### Provided entries

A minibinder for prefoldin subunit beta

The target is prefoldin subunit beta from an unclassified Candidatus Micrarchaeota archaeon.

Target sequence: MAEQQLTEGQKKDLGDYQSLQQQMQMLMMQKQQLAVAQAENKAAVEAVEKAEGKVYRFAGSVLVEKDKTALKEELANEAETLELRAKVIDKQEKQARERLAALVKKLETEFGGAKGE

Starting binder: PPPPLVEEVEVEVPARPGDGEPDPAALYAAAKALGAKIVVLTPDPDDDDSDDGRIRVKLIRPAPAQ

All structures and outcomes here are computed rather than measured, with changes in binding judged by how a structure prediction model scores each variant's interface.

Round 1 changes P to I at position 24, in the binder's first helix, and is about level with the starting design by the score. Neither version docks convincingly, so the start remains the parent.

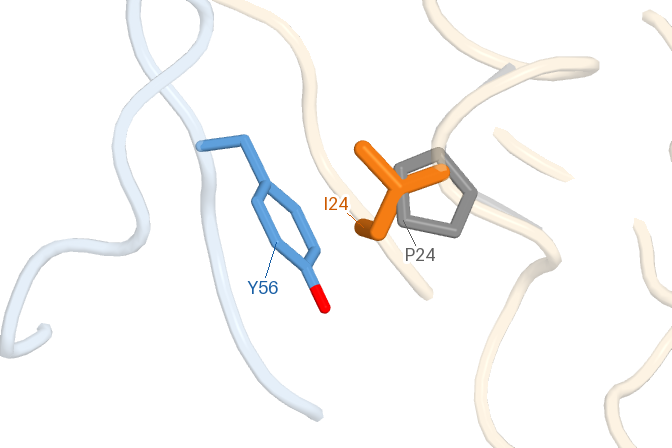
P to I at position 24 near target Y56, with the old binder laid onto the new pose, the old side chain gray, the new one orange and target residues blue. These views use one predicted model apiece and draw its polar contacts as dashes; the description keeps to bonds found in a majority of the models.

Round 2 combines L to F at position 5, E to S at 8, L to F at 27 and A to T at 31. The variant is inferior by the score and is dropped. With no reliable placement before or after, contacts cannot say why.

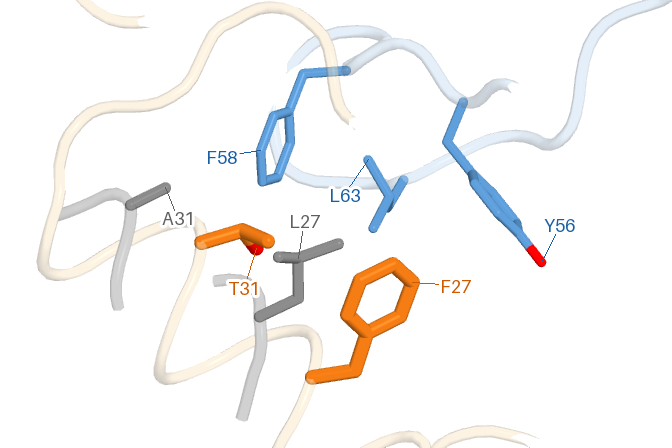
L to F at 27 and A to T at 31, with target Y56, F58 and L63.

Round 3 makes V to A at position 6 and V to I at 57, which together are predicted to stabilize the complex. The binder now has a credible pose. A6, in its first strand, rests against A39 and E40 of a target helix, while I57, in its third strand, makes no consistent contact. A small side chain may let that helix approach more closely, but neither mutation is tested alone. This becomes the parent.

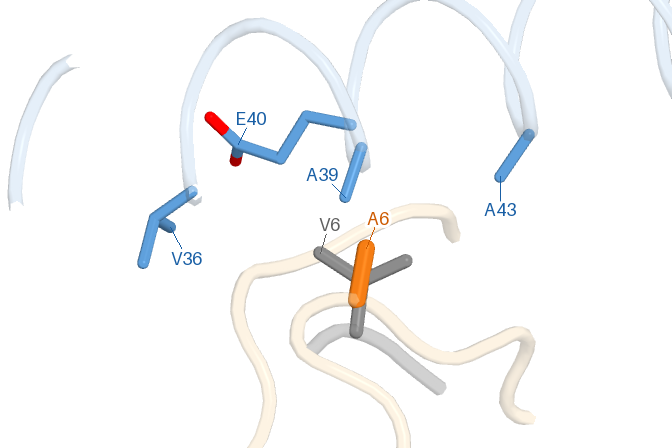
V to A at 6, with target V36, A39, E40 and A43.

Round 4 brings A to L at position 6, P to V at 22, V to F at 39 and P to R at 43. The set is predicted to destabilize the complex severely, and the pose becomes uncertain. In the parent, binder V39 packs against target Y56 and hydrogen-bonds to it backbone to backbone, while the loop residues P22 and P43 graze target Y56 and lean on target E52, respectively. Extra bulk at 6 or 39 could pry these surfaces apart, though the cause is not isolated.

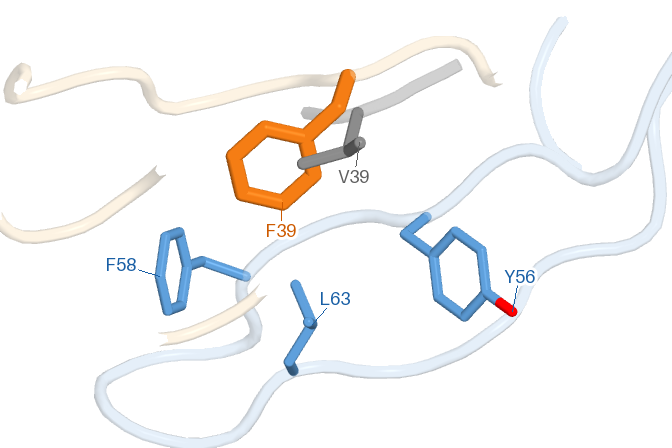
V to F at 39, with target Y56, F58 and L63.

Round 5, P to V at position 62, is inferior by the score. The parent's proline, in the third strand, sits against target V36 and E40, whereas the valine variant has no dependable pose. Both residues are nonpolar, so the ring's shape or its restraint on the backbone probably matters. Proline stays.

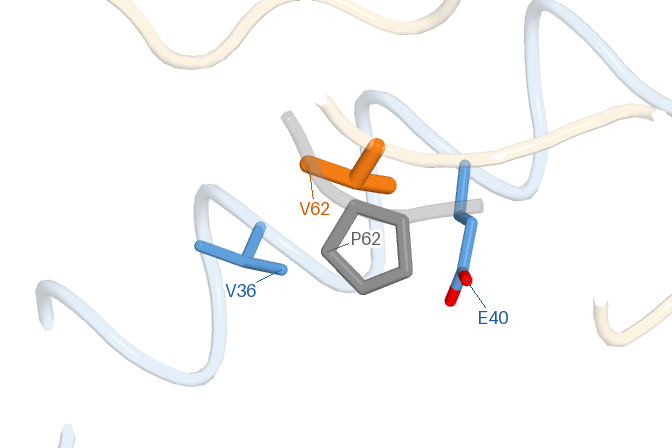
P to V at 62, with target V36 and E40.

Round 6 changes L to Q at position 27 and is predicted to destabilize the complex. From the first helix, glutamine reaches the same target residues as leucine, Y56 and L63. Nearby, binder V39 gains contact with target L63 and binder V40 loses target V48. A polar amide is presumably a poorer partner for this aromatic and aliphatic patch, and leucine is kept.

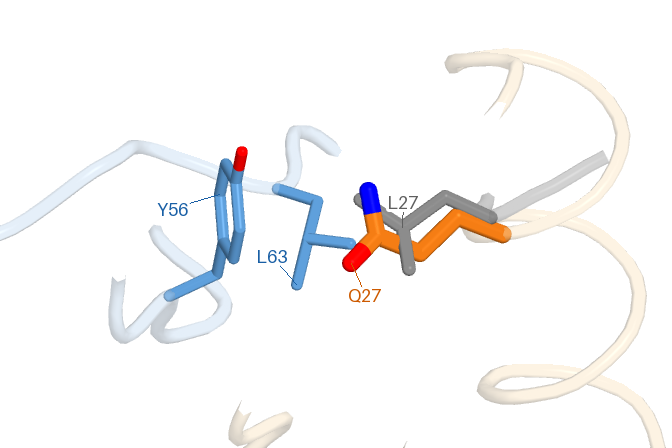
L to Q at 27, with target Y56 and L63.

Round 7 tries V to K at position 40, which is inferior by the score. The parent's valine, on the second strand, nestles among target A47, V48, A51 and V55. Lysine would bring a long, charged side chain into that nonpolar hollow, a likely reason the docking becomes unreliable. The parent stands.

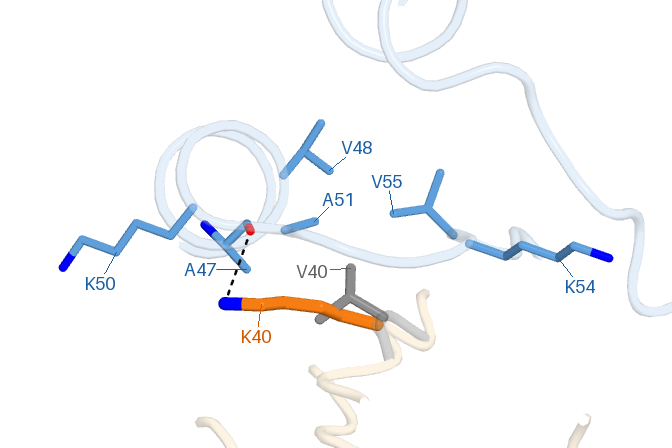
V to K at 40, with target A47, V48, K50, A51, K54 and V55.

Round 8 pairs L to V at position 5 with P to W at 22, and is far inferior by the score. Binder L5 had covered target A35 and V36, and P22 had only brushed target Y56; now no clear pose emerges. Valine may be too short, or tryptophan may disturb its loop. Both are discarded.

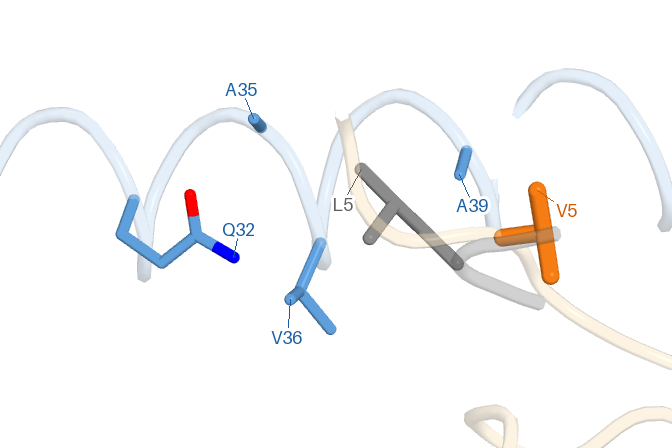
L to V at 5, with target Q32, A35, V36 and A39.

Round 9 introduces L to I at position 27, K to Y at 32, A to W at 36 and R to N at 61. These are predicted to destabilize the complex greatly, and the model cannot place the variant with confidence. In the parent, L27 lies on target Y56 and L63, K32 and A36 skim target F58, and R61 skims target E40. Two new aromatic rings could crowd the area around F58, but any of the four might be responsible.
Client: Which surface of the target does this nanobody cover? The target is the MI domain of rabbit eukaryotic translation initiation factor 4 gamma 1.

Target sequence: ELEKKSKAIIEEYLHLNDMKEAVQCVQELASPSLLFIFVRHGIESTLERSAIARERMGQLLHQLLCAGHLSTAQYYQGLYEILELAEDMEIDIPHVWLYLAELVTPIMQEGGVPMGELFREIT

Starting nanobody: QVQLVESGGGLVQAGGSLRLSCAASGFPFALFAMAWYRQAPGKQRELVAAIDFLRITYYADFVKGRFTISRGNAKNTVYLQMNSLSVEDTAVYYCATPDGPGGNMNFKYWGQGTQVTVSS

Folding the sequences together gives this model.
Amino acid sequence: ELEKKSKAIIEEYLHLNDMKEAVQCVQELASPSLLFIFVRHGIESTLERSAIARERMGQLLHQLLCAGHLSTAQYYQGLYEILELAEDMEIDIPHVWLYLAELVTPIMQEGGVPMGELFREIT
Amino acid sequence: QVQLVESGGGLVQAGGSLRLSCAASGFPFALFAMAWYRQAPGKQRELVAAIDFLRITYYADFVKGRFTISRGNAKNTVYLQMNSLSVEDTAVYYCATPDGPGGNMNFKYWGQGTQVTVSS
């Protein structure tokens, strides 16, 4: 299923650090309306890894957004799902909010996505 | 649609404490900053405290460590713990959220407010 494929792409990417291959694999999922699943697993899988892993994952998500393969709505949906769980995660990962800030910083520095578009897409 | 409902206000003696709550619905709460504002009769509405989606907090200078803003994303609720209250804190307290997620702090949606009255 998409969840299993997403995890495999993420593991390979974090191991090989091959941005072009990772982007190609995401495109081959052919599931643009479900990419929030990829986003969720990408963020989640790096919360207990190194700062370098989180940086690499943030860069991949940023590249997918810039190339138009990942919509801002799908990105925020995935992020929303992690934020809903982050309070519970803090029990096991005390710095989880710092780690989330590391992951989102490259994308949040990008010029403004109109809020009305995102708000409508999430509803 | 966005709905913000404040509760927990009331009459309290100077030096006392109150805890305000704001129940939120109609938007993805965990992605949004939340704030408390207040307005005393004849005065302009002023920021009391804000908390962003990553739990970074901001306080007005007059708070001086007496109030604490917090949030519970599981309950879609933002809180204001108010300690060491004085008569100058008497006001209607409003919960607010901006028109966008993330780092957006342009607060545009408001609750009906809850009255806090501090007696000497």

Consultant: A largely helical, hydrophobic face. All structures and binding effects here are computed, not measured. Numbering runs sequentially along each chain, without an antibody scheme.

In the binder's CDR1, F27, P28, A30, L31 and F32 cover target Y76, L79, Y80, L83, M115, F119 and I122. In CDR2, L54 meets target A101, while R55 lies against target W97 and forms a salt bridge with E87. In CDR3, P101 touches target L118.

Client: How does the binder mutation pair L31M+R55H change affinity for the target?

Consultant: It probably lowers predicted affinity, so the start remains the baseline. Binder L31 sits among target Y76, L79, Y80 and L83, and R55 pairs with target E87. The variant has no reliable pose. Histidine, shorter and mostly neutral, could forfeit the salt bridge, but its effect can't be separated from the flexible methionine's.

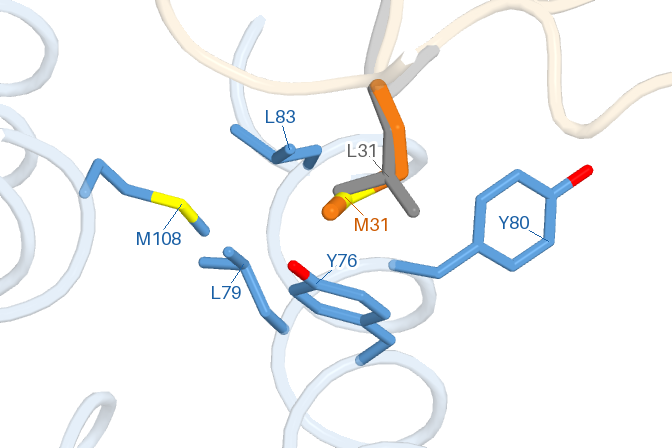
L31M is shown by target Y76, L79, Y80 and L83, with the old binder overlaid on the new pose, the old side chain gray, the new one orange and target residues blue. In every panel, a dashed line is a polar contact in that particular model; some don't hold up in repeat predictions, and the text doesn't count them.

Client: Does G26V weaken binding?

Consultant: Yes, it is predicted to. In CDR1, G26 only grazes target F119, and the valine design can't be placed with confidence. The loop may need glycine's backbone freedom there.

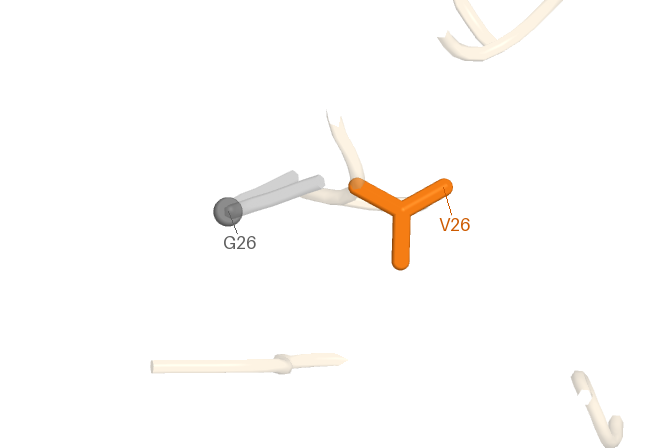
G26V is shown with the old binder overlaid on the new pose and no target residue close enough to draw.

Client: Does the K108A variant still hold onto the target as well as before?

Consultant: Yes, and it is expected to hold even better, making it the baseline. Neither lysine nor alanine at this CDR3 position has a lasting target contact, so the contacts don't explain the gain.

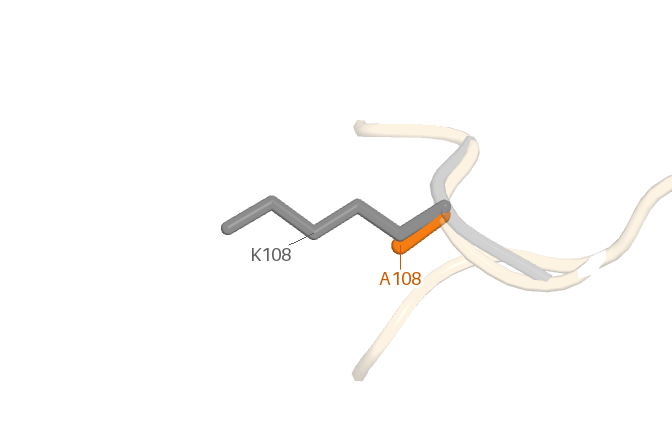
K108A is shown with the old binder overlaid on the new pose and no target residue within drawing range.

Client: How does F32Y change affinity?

### Task
What is asked for is an exact copy of the lines above from the one containing "L to V at 5, with" through the one containing "Client: Which surface", and only those.

### Task response
L to V at 5, with target Q32, A35, V36 and A39.

Round 9 introduces L to I at position 27, K to Y at 32, A to W at 36 and R to N at 61. These are predicted to destabilize the complex greatly, and the model cannot place the variant with confidence. In the parent, L27 lies on target Y56 and L63, K32 and A36 skim target F58, and R61 skims target E40. Two new aromatic rings could crowd the area around F58, but any of the four might be responsible.
Client: Which surface of the target does this nanobody cover? The target is the MI domain of rabbit eukaryotic translation initiation factor 4 gamma 1.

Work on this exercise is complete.